Table 5: TABLE 5 Tests for Convergence and Divergence of Series

Test Name	Description	Comment
Test for Divergence for all series (p. 566)	\(\sum\limits_{k=1}^{\infty }\,a_{k}\) diverges if \(\lim\limits_{n\,\rightarrow \,\infty}a_{n}\neq 0\).	No information is obtained about convergence if \(\lim\limits_{n\,\rightarrow \,\infty}a_{n}=0\).
Integral Test (p. 569) for series of positive terms	\(\sum\limits_{k=1}^{\infty }\,a_{k}\) converges (diverges) if \(\int_{1}^{\infty}\,f(x)\,dx\) converges (diverges), where \(f\) is continuous, positive, and decreasing for \(x\geq 1;\) and \(f(k)=a_{k}\) for all \(k\).	Good to use if \(f\) is easy to integrate.
Comparison Test for Convergence for series of positive terms (p. 576)	\(\sum\limits_{k=1}^{\infty }\,a_{k}\) converges if \(0< a_{k}\leq b_{k}\) and the series \(\sum\limits_{k=1}^{\infty }b_{k}\) converges.	\(\sum\limits_{k=1}^{\infty }b_{k}\) must have positive terms and be convergent.
Comparison Test for Divergence for series of positive terms (p. 576)	\(\sum\limits_{k=1}^{\infty}\,a_{k}\) diverges if \(a_{k}\geq c_{k}> 0\) and the series \(\sum\limits_{k=1}^{\infty }c_{k}\) diverges.	\(\sum\limits_{k=1}^{\infty }c_{k}\) must have positive terms and be divergent.
Limit Comparison Test (p. 577) for series of positive terms	\(\sum\limits_{k=1}^{\infty}\,a_{k}\) converges (diverges) if \(\sum\limits_{k=1}^{\infty }b_{k}\) converges (diverges), and \(\lim\limits_{n\,\rightarrow \,\infty }\dfrac{a_{n}}{b_{n}}=L,\) a positive real number.	\(\sum\limits_{k=1}^{\infty}b_{k}\) must have positive terms, whose convergence (divergence) can be determined.
Alternating Series Test (p. 582)	\(\sum\limits_{k=1}^{\infty}(-1)^{k+1}a_{k}\), \(a_{k}>0,\) converges if \( \lim\limits_{n\rightarrow \infty }a_{n}=0\) and the \(a_{k}\) are nonincreasing.	The error made by using the \(n\)th partial sum as an approximation to the sum \(S\) of the series is less than the \((n+1) \)st term of the series.
Absolute Convergence Test (p. 586)	If \(\sum\limits_{k=1}^{\infty}\,\left\vert a_{k}\right\vert \) converges, then \(\sum\limits_{k=1}^{\infty}a_{k}\) converges.	The converse is not true.

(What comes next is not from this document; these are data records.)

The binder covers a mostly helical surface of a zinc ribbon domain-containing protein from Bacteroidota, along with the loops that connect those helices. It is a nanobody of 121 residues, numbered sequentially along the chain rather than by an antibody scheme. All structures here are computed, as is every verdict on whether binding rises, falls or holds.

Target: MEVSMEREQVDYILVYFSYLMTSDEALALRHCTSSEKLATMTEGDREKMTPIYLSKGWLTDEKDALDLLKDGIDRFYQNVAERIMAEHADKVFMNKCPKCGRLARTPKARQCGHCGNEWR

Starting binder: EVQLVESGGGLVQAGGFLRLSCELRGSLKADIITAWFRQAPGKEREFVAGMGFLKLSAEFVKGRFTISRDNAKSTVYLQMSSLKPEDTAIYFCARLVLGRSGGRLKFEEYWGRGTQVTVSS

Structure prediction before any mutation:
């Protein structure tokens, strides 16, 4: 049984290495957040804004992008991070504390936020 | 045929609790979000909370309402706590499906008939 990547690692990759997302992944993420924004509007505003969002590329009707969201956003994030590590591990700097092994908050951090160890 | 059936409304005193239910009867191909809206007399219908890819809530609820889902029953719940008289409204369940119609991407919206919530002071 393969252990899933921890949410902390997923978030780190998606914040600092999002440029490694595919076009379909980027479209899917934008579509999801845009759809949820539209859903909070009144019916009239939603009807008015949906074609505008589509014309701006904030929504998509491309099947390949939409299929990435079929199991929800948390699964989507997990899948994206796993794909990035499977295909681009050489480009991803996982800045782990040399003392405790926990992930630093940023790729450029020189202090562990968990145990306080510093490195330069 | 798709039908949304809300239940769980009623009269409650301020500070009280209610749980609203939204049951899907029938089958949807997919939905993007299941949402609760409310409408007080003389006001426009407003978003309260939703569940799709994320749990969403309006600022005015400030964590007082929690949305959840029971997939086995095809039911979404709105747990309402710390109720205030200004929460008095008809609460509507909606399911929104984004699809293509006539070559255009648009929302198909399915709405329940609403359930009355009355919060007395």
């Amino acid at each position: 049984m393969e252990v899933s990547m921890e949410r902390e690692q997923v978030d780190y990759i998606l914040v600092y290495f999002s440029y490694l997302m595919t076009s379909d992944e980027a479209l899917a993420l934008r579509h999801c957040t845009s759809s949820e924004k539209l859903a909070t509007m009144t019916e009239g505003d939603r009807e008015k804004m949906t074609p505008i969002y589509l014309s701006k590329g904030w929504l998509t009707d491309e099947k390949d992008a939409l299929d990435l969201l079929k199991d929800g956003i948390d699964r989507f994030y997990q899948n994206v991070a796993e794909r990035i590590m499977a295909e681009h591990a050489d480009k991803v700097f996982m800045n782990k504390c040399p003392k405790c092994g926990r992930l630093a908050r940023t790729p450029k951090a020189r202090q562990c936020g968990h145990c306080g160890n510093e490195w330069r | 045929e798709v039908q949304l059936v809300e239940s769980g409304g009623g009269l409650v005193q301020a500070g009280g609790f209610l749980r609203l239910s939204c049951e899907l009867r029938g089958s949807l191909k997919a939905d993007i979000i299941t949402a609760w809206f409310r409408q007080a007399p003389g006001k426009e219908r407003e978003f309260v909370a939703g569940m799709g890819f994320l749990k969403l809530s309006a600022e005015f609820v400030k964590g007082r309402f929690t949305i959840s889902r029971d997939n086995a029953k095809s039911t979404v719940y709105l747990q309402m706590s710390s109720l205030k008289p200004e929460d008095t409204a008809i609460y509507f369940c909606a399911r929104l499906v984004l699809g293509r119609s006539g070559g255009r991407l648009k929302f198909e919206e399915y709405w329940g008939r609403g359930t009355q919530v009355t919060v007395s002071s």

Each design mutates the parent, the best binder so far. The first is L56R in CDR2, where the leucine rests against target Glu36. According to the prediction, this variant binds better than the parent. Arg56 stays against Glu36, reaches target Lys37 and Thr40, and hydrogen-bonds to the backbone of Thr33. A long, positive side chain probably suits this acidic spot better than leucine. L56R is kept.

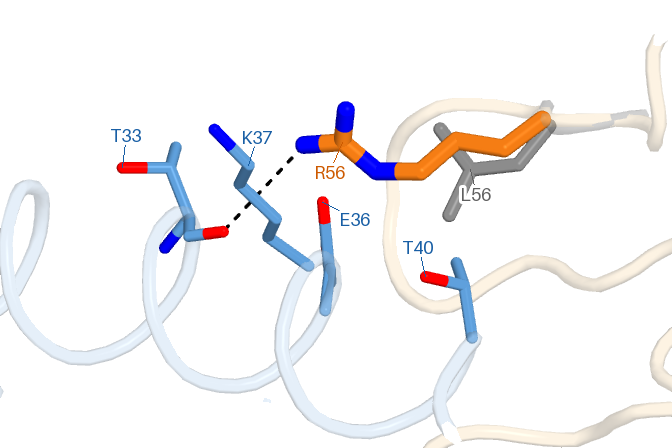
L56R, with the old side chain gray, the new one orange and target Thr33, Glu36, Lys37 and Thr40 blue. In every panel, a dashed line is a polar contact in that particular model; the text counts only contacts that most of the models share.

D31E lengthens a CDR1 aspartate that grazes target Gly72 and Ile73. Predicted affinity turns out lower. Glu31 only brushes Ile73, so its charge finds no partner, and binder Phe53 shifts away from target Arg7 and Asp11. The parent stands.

That is, if \(\sum\limits_{k=1}^{\infty}\,\left\vert a_{k}\right\vert \) diverges, \(\sum\limits_{k=1}^{\infty }a_{k}\) may converge.

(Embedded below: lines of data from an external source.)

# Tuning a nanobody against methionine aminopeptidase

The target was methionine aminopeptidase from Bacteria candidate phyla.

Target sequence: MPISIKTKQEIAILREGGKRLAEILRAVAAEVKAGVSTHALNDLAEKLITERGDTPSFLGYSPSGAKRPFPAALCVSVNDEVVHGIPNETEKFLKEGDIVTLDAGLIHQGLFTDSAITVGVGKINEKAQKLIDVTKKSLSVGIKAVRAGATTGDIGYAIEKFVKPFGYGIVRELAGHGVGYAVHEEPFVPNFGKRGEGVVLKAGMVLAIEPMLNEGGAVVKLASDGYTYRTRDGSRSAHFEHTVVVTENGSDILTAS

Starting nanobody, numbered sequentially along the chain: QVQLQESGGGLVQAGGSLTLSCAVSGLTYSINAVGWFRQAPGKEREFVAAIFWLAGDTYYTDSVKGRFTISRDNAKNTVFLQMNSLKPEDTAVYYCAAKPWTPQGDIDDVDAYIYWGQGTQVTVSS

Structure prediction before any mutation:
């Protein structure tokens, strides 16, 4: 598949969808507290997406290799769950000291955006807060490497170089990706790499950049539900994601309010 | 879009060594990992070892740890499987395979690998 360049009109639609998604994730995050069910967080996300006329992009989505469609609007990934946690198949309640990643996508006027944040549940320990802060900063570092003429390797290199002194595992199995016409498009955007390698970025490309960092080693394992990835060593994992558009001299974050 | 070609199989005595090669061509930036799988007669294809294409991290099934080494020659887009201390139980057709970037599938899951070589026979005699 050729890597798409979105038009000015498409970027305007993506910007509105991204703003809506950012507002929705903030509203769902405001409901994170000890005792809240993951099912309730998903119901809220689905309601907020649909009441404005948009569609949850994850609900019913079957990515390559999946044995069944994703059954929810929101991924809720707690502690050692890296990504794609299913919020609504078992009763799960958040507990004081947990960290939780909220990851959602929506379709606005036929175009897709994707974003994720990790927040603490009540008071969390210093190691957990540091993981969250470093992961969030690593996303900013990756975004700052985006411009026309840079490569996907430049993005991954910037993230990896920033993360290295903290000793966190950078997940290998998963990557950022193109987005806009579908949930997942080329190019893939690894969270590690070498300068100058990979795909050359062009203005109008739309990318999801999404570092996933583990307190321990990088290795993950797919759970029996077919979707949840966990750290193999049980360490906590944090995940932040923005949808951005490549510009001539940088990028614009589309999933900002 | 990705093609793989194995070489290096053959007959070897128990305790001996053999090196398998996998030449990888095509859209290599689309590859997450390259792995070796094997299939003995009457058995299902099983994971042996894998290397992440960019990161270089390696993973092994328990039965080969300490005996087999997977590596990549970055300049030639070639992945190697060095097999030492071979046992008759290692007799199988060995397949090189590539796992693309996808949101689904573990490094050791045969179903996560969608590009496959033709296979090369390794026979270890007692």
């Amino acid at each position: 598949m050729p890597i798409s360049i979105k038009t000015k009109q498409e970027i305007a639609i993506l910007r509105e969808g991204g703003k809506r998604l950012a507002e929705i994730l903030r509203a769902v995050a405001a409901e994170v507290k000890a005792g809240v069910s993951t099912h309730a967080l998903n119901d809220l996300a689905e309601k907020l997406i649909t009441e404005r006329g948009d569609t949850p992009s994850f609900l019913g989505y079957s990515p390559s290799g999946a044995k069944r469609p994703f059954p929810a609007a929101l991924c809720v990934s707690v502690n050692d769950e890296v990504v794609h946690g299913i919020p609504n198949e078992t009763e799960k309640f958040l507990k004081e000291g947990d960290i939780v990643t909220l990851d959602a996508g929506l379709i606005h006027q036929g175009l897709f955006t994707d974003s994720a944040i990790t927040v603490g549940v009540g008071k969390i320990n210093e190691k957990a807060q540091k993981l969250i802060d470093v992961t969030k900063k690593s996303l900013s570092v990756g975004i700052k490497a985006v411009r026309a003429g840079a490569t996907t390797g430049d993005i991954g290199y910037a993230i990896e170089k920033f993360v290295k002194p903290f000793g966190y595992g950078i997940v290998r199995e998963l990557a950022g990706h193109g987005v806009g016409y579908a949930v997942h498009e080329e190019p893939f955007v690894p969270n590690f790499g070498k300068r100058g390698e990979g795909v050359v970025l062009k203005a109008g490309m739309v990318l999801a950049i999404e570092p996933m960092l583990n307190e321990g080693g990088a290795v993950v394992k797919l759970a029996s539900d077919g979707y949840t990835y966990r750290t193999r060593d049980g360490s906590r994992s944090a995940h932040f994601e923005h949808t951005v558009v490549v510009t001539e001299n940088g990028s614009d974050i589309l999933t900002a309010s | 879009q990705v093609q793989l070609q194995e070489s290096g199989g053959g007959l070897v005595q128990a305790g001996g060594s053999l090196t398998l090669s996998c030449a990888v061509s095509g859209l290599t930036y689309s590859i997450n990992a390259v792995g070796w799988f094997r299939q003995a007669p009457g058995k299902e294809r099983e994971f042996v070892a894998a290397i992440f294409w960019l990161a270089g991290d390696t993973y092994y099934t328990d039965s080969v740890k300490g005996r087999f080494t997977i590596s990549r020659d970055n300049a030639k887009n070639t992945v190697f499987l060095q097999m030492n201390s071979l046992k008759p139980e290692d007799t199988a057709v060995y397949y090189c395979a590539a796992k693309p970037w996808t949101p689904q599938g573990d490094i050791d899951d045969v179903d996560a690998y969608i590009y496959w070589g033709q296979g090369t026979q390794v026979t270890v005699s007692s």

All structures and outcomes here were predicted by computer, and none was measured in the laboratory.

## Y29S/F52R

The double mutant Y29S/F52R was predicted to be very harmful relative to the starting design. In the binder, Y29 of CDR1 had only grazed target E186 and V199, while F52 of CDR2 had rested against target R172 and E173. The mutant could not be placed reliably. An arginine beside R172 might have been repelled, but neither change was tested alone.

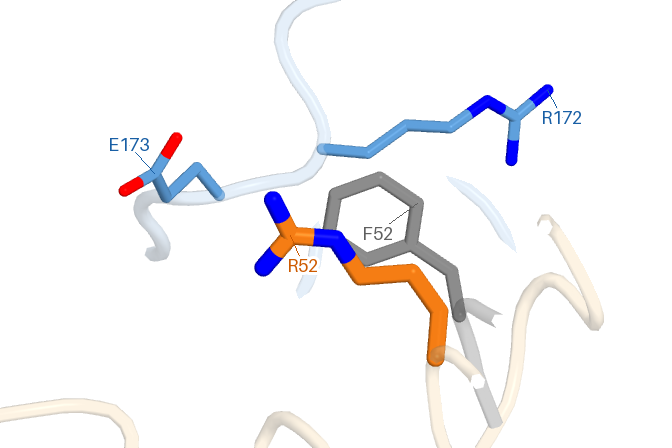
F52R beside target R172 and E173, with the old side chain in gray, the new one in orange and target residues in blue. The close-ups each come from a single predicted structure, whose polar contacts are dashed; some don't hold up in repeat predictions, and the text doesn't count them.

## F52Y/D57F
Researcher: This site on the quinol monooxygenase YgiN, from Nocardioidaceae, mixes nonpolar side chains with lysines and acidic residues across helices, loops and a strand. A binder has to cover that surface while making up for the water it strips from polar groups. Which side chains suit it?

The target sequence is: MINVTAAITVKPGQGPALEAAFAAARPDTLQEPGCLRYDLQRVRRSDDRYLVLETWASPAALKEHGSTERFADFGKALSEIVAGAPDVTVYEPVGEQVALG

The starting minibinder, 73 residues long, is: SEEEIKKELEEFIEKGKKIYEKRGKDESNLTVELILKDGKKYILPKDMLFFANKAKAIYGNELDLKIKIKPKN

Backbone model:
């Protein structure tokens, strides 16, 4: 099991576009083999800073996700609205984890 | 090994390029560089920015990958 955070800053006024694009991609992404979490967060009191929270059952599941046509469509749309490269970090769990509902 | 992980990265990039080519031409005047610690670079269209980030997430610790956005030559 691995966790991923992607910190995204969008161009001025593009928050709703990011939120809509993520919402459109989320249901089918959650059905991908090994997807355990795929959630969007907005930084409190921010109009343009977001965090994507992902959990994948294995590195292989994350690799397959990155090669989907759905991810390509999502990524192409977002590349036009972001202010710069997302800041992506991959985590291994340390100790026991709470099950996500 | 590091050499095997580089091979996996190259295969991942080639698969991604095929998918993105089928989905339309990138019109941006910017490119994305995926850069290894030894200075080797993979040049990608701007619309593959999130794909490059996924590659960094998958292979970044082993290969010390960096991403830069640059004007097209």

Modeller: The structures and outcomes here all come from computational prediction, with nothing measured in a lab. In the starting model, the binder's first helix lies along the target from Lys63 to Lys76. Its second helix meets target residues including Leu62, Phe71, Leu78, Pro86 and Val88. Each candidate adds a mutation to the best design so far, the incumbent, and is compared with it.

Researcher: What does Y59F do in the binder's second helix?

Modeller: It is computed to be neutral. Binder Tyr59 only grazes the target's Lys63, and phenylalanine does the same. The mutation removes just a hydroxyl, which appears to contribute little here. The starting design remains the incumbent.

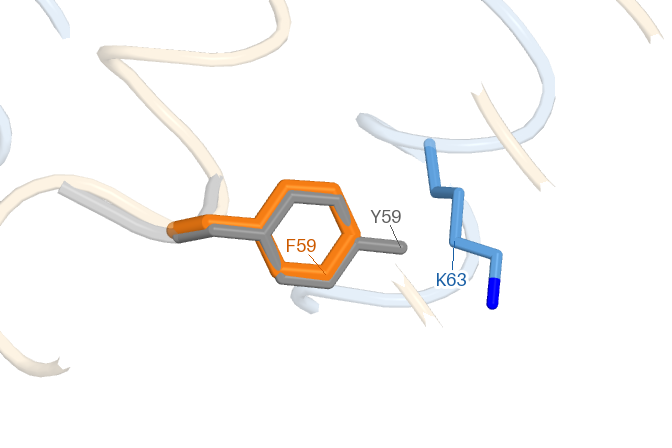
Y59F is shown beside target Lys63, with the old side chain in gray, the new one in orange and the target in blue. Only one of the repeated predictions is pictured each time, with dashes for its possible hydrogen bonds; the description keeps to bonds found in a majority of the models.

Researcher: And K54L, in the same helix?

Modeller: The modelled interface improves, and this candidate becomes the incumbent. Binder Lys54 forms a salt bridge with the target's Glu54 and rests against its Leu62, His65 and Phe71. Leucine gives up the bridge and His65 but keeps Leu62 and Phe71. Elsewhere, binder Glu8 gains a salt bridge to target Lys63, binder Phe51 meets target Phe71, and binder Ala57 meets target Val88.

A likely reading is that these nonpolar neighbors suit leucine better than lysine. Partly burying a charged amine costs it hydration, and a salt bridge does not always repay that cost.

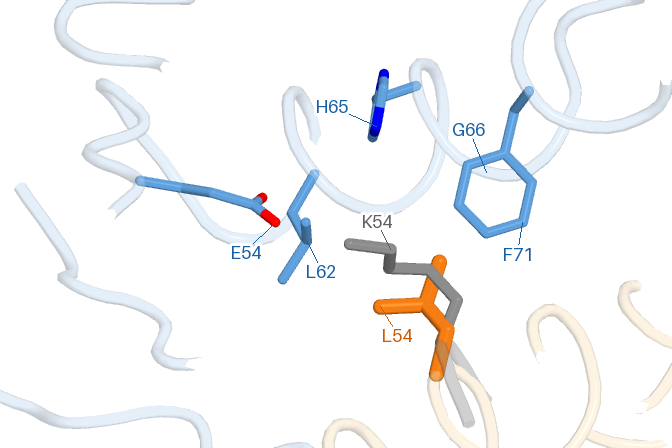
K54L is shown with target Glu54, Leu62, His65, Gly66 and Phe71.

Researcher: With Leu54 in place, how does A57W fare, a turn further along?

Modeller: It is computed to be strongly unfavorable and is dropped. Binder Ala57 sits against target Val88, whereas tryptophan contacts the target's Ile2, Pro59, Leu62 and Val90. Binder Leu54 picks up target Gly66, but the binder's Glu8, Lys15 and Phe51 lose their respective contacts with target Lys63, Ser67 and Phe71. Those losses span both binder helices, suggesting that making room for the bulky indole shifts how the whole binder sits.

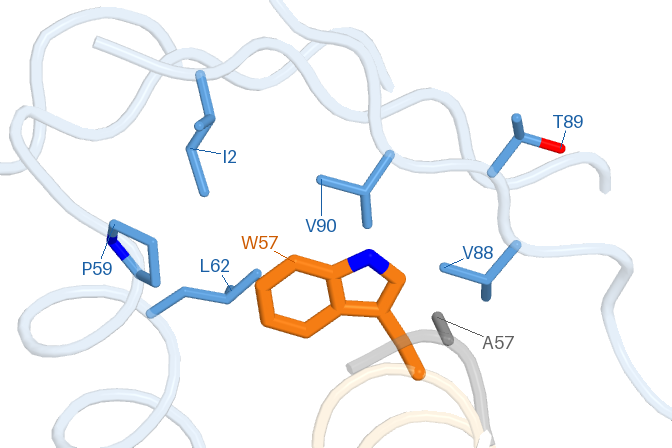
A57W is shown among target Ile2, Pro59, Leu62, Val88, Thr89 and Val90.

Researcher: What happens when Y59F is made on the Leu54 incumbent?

Ratio Test (p. 591) for series with nonzero terms	\(\sum\limits_{k=1}^{\infty }a_{k}\) converges if \(\lim\limits_{n\,\rightarrow \,\infty }\,\left\vert \dfrac{a_{n+1}}{a_{n}}\right\vert <1\). \(\sum\limits_{k=1}^{\infty}a_{k}\) diverges if \(\lim\limits_{n\,\rightarrow \,\infty }\,\left\vert \dfrac{a_{n+1}}{a_{n}}\right\vert >1\) or if \(\lim\limits_{n\,\rightarrow \,\infty }\,\left\vert \dfrac{a_{n+1}}{a_{n}}\right\vert = \infty\).	Good to use if \(a_{n}\) includes factorials or powers. It provides no information if \(\lim\limits_{n\,\rightarrow \,\infty }\,\left\vert \dfrac{a_{n+1}}{a_{n}}\right\vert =1.\)

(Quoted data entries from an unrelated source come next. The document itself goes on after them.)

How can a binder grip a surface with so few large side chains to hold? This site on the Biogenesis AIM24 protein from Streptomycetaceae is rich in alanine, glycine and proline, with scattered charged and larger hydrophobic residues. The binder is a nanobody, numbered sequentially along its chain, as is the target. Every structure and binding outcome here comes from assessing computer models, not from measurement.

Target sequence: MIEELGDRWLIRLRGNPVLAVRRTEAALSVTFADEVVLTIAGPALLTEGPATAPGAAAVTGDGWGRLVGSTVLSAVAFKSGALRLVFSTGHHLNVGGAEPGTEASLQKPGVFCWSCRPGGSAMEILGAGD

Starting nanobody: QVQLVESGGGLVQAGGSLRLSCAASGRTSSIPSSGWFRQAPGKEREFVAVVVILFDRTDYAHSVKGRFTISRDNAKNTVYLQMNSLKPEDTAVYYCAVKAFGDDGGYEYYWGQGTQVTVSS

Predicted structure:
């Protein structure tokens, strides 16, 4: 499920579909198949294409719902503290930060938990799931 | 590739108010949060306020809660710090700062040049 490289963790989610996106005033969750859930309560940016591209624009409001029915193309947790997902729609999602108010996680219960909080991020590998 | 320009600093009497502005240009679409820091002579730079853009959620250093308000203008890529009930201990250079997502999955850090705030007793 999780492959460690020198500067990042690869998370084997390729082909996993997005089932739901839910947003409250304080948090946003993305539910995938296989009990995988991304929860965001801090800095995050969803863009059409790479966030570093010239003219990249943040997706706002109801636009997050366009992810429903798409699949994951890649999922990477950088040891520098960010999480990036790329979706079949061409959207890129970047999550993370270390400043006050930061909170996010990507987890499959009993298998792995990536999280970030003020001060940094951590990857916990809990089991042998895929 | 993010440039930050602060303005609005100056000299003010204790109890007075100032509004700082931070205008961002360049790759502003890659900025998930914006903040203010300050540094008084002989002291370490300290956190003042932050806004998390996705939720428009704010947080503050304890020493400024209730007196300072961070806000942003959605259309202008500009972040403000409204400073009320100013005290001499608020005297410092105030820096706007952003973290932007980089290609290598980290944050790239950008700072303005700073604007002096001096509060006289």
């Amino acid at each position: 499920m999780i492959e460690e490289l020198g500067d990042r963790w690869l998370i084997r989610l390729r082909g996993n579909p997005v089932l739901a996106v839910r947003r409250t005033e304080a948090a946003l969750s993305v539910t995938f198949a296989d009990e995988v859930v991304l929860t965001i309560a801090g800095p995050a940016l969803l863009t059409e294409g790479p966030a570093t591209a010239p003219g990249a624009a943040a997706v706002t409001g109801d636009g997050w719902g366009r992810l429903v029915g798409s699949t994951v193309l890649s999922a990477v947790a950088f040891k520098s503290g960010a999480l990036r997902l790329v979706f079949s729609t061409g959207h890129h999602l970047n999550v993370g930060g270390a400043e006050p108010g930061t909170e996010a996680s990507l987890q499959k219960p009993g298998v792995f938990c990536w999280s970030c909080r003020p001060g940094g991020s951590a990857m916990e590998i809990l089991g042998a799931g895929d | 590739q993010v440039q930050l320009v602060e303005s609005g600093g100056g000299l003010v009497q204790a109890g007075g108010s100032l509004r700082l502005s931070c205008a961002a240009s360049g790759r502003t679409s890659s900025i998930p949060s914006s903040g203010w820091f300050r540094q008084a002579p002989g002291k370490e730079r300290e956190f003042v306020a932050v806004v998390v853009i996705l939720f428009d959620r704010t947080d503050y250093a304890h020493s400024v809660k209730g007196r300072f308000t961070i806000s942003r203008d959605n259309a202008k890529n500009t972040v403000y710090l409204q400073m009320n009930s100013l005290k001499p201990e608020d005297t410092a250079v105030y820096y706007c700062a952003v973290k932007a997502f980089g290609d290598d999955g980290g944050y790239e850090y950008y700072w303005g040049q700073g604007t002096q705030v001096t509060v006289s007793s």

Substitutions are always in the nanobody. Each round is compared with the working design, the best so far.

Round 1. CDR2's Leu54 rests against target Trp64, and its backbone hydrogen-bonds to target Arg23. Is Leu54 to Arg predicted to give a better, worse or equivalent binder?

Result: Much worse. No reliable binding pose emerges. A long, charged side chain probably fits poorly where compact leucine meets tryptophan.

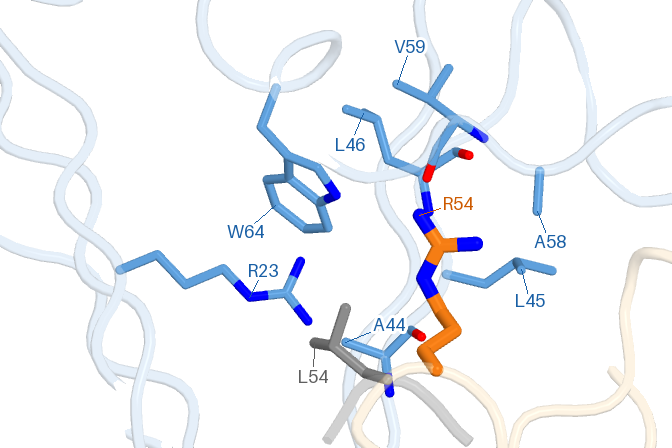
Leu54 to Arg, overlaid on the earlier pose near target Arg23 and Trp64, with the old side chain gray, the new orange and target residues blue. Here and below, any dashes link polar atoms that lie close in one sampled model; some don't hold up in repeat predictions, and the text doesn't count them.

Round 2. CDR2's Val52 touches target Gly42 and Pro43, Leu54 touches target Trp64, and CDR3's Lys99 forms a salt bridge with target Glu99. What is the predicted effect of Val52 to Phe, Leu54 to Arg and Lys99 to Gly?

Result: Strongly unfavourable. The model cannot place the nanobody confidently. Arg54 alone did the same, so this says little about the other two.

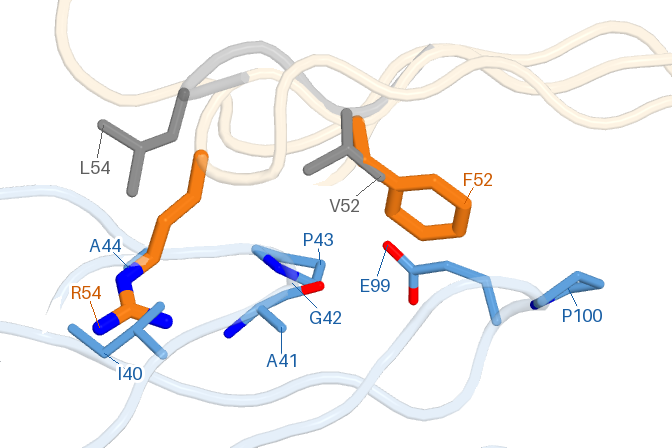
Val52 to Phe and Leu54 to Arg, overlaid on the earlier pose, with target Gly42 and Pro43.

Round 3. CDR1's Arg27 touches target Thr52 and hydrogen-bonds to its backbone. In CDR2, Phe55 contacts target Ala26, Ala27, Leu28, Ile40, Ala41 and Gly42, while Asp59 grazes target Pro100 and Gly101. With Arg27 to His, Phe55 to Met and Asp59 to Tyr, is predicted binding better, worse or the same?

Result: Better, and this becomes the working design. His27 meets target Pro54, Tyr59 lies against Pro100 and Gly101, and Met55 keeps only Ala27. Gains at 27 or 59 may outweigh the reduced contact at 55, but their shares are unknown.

Root Test (p. 593) for series with nonzero terms	\(\sum\limits_{k=1}^{\infty }a_{k}\) converges if \(\lim\limits_{n\,\rightarrow \,\infty }\sqrt[n]{\vert a_{n}\vert }<1\). \( \sum\limits_{k=1}^{\infty }a_{k}\) diverges if \(\lim\limits_{n\,\rightarrow \,\infty }\sqrt[n]{\vert a_{n}\vert }>1\) or if \(\lim\limits_{n\,\rightarrow \,\infty }\sqrt[n]{\vert a_{n}\vert }=\infty\).	Good to use if \(a_{n}\) involves \(n\)th powers. It provides no information if \(\lim\limits_{n\,\rightarrow\,\infty }\sqrt[n]{\vert a_{n}\vert }=1\).